Bobby Langston Blasts...Pizza Hut

By Bobby Langston 

Last Saturday night, after devouring Karl Rove's genius literary accomplishment "Courage and Consequence," I headed to the local Pizza Hut to devour a light dinner of salad, a personal pan cheese and pepperoni pizza and bread sticks. I have been to nearly all of the eateries in Hialeah and I have never had food this repulsive. I have a good mind to write Mr. Rove himself about this questionable establishment.

First of all, the bread sticks were sub par. When I eat a bread stick, I do not expect them to be covered in a substance resembling saw dust. Why do they need to cut wood around the food in the kitchen? Maybe they were remodeling, but you would really think they would do that on off hours, and not while they are serving paying customers. I do not go to a restaurant to spend my hard-earned money plus the outrageous and unjust tax on food covered in debris. If I wanted my food covered in sawdust, I would go have lunch during a high school shop class. That might sound ludicrous to you, but I sometimes enjoy the testosterone rush I get from that dining experience.

I felt like I needed some vegetables after eating the crummy bread sticks (did I mention how awful the marinara sauce was? It was like eating a toxic shock syndrome menses), so I headed to the salad bar. There I was, gazing down at the lettuce and toppings through the sneeze guard which is meant to illicit a feeling of security--the security that nobody has sneezed upon your food. I find that sense of security to be nothing but false. I spent the better part of three minutes making myself a truly monstrous salad, only to sit down at my booth and, wouldn't you know it, there was a dead fly laying upon a leaf of lettuce. Now, I would not mind if I had put the fly there myself, to which. I simply +do not want stray flies lying upon my leafy greens. I was nearly at the point of bellowing, "Check please!" when my pizza came.

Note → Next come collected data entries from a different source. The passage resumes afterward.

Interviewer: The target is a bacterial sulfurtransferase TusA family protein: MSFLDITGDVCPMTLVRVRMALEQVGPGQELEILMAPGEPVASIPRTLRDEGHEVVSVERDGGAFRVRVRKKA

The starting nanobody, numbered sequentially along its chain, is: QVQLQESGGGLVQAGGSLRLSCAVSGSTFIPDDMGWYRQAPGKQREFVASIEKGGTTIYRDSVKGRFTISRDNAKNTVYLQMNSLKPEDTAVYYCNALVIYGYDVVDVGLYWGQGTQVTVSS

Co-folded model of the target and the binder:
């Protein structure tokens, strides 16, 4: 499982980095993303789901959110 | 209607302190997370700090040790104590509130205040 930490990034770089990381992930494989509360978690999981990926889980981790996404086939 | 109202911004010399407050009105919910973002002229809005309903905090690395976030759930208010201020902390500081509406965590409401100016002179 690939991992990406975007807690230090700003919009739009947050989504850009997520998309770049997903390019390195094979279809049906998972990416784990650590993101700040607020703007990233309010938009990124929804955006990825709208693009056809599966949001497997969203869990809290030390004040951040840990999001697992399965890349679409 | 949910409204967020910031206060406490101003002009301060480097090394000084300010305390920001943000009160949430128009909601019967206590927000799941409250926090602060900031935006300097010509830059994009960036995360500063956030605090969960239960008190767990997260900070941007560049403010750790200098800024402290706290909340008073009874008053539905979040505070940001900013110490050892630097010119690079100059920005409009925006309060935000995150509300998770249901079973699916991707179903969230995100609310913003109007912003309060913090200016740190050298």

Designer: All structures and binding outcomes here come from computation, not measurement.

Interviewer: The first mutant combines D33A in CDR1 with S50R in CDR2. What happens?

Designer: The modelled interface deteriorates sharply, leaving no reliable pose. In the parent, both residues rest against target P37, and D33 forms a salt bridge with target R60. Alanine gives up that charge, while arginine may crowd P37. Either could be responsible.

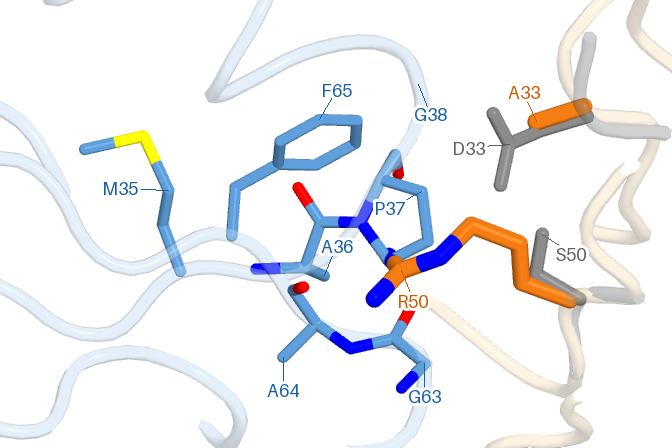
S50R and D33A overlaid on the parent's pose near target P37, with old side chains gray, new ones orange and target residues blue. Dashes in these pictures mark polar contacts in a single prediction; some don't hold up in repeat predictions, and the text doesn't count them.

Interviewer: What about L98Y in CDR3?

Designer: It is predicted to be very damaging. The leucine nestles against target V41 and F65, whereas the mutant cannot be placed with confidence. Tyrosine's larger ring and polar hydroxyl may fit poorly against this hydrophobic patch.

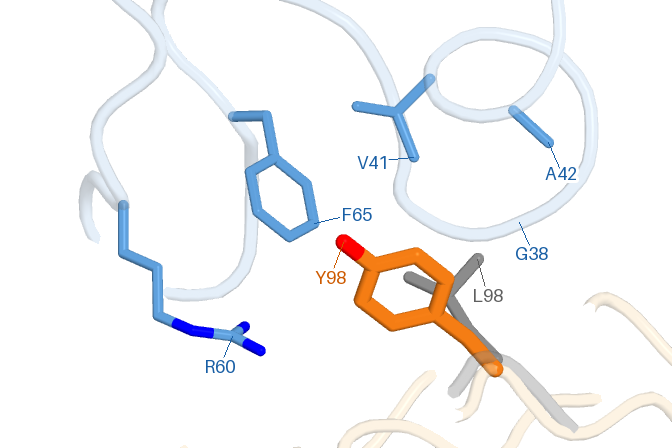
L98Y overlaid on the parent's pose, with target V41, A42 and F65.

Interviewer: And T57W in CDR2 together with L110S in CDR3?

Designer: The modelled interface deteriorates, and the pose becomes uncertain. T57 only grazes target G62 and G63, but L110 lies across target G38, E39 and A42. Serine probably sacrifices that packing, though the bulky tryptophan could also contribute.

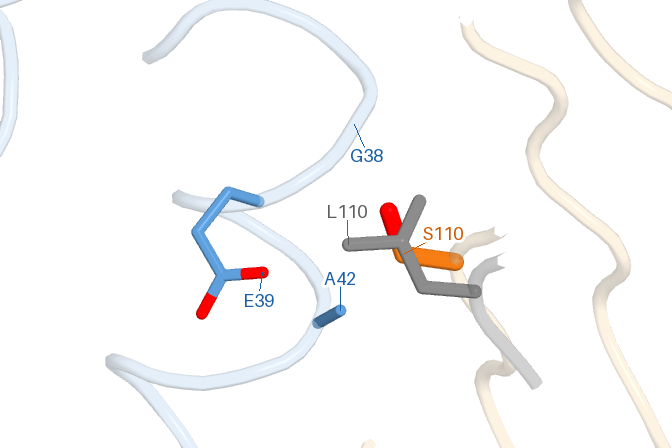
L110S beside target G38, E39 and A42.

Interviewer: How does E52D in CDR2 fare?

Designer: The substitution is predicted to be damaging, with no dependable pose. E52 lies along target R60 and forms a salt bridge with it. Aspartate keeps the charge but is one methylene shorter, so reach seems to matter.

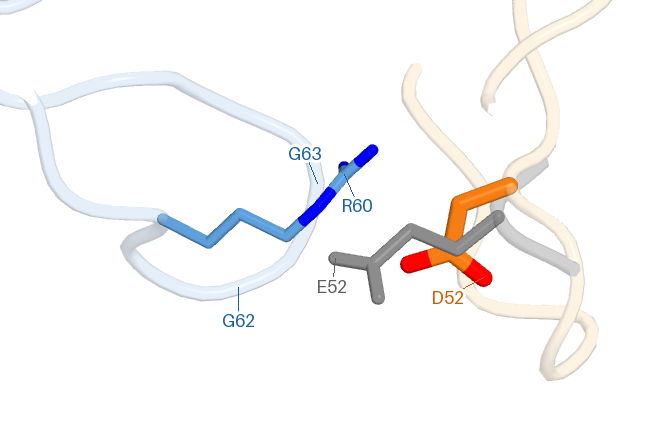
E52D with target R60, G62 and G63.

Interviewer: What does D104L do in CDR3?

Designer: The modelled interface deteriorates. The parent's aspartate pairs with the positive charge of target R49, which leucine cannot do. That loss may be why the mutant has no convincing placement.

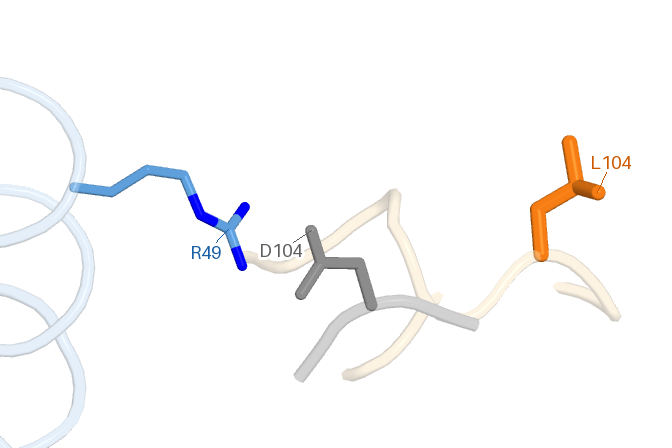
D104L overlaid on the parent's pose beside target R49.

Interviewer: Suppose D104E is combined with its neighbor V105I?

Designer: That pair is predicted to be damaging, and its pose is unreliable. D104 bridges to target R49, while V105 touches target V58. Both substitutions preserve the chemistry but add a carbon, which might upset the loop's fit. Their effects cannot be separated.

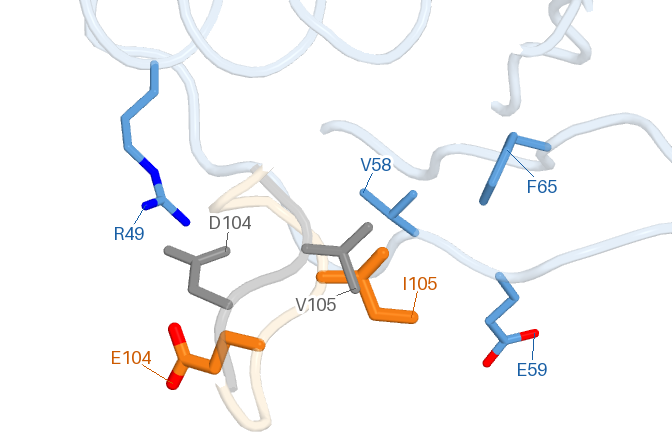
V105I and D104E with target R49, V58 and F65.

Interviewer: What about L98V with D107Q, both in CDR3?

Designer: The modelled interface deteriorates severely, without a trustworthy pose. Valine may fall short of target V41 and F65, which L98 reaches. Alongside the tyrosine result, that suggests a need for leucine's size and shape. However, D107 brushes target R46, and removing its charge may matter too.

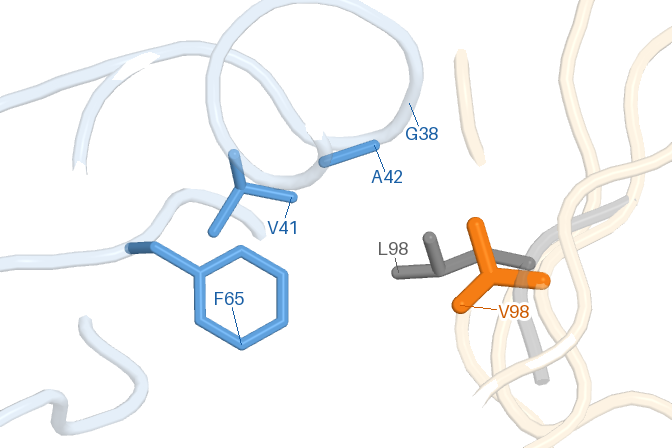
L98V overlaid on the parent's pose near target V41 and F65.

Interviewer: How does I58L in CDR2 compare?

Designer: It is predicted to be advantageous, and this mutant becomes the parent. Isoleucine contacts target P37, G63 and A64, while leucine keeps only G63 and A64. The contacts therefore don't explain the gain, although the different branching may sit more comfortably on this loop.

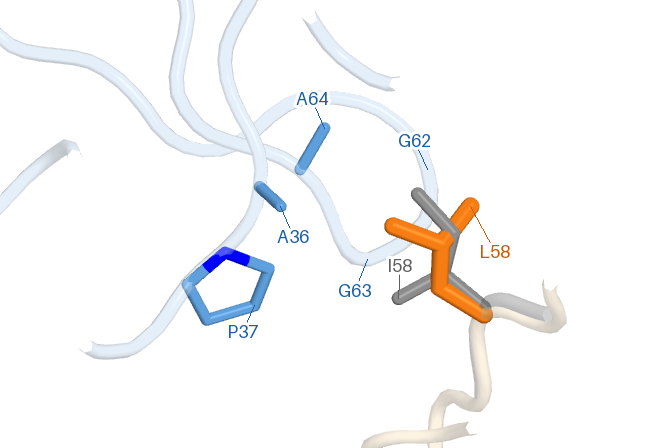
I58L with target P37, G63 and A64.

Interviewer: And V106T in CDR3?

The pizza was a glorious achievement in culinary blunder. The pepperoni were like something extraterrestrial, burnt up upon atmospheric entry. Now, I do not believe in aliens--especially illegal ones--but I do believe in terrible food. Pizza Hut gave me faith and is the temple of atrocious dietary offerings. The grease on the pizza is ample and could probably be sopped off and used to fry a dozen eggs, though I am not willing to test that theory. That is not my ideal breakfast. I would much rather indulge in eggs Benedict like a normal person, though I do not appreciate the traitorous implications of the meal.

The crust was deplorable. I would rather eat cheese and tomato sauce off of the Earth's crust. I am not sure if they make it fresh in the kitchen or get it shipped there on the back of a semi truck. I would lean toward the latter, since very little debris covered it (unless you count the flecks of burnt matter). I am not sure, but I think I bit into a pebble. It is hard to tell, because very little of the material seemed edible in the first place. I cannot tell if it was specifically found in the crust, regardless, I will lump it in this category.

Pizza Hut is the Health Care Reform bill of restaurants. They make promises that they cannot feasibly keep, we are all worse off for having it around and we end up paying dearly. I nearly lost a tooth! Thankfully, I headed home for a glass of Cabernet Sauvignon and cracked open the hilarious Laura Ingram book, "The Obama Diaries." After that torturous meal, I sincerely needed some levity.

On a scale of Reagan to Obama, I give Pizza Hut a "Bill Clinton."


  1. Pizza Hut is going to love this free press!

  2. Pizza Hut has always stood by the mantra "any publicity is good publicity." That's why they donate $10 of their yearly operating profit to Hizbollah.

  3. I think I'm going to start rating things based on a presidential greatness scale. I give this post a James K. Polk! Don't worry, any presidential scholar will tell you that is a great thing!

  4. From the scale of Reagan to Obama I give Pizza Hut an Imelda Marcos, and this post a Jeffrey Tambor!!

  5. I hope this is better after I edited it tonight. The heart was in the right place but the typos were in all of the wrong places, naturally.